Included in the guest packages is a variety of tours and activities, including treeclimbing using ropes and ascenders, birdwatching, ziplines, natural history tours and horseback rides ranging from a tame tour around the farm or a more adventurous trek. Guests staying more than two days may choose an all-day trip deep into the reserve, where they can rappel down the face of a remote waterfall. Selva Bananito offers excellent birdwatching, especially among the fringes of the open fields surrounding the lodge at the base of the reserve. The lodge’s knowledgeable guides speak Spanish, English and some German.


The Reserve & Conservation


But what really separates Selva Bananito Lodge from others, and makes it especially worth visiting and supporting, is its high level of commitment to conservation and sustainable development.


This begins with the reserve itself, one of the country’s larger and more important private conservation areas, encompassing more than 2,500 acres of forest that serve both as a buffer zone for the adjacent La Amistad National Park and as protection for much of the upper watershed of the Río Bananito, which supplies the city of Limón with drinking water.


The conservation work is carried out by the nonprofit Limón Watershed Foundation, started by the Steins and funded in part by 10 percent of the lodge’s earnings, according to the foundation’s executive director, Sofía Stein.

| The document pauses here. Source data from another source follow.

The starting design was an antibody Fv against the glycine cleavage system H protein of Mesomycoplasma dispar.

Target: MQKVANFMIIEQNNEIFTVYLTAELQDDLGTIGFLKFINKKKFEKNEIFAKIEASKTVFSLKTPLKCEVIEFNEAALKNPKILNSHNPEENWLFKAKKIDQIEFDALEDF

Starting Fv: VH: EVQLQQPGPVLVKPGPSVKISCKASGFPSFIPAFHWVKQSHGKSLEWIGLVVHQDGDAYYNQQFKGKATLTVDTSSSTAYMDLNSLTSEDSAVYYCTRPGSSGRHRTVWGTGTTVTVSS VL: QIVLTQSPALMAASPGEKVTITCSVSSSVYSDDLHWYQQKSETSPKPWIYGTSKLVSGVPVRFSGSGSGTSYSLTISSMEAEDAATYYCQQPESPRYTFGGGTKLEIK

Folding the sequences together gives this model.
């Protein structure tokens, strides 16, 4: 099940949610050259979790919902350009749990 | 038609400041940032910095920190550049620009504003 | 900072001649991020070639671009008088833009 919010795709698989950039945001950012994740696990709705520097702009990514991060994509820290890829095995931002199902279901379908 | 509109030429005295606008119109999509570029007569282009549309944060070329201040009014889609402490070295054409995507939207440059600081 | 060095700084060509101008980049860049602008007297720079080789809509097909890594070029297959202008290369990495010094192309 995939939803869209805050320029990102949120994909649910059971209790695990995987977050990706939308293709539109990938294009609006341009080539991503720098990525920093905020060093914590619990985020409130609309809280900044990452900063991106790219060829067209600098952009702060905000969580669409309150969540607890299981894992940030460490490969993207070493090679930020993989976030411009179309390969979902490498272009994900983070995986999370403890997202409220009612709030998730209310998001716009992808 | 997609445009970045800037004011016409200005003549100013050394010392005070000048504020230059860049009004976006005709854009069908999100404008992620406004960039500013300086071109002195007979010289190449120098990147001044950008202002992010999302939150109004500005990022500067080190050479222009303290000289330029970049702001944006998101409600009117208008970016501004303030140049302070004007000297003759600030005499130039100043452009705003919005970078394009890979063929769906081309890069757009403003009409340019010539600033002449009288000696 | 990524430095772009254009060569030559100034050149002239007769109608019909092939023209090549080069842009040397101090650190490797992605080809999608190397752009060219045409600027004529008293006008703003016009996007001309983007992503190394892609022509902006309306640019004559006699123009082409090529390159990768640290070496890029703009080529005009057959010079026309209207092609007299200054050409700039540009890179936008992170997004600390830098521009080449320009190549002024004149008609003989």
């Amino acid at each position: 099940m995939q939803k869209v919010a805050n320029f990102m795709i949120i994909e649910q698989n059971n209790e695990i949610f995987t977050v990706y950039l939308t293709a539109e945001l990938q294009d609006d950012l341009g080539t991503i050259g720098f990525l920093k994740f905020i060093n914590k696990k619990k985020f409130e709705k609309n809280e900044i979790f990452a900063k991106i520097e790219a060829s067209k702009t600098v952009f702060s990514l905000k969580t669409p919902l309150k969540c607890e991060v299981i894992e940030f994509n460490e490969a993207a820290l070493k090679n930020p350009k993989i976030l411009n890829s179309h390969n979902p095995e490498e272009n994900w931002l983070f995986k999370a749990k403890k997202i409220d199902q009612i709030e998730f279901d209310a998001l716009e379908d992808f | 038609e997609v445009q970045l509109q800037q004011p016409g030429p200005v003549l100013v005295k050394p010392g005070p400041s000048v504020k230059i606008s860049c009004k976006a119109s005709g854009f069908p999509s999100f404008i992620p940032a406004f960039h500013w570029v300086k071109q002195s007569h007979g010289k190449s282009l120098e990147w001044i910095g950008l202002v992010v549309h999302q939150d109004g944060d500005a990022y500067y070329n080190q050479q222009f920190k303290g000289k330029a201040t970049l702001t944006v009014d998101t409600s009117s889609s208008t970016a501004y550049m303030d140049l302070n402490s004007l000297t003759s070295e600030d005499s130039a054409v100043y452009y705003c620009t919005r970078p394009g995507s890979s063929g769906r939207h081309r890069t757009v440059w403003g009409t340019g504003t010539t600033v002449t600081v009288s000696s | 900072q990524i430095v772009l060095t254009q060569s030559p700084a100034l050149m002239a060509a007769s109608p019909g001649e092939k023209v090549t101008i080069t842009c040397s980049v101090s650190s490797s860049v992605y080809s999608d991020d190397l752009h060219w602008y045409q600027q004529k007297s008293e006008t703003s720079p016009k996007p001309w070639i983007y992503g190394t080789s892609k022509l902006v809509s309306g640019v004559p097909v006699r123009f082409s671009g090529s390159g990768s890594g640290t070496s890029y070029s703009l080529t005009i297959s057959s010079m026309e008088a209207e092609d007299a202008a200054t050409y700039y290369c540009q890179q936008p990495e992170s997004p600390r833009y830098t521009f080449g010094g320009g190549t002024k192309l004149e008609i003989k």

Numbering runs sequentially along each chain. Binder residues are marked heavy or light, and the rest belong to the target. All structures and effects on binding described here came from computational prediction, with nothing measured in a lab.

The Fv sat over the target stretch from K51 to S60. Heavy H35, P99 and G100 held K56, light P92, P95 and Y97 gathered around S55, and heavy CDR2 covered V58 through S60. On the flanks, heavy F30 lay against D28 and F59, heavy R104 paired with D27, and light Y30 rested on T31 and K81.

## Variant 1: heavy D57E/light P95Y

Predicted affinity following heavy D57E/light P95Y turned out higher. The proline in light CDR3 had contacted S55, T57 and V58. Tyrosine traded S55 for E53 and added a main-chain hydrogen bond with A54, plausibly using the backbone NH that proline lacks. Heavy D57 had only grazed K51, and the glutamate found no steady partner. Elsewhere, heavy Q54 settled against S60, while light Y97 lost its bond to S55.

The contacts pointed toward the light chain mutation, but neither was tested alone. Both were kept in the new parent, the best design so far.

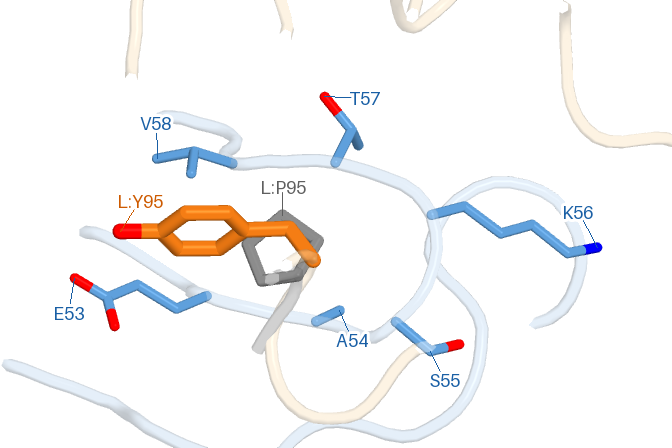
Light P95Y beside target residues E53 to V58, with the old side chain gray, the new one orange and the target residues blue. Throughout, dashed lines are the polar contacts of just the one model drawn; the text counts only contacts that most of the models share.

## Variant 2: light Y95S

The organization has spent years battling illegal logging in the courts and is now spearheading an effort to consolidate a wildlife corridor linking La Amistad park with lands on theCaribbeancoast.


Meanwhile, Sofía’s brother, Jurgen, who runs the lodge, has made it his mission to promote the government’s efforts to make Costa Rica carbon-neutral by 2021, beginning at home.


With its natural forest reserve and a reforestation project with over 100,000 native trees planted on the one hand, and minimal energy use on the other, the lodge itself runs an enormous carbon surplus. Selva Bananito is going further, however, inviting guests to mitigate the carbon emissions of their travels to the lodge by covering the costs of planting and maintaining trees. According to Jurgen, a small donation sufficient to plant and help protect four native trees for 20 years is enough to mitigate the carbon emissions of a round-trip flight from Germany to Costa Rica. The donations are certified by a specialized agency, and guests receive the certificate.


So, Selva Bananito Lodge guests can sample the far-off carbon-neutral future promised by politicians now. And it’s terrific.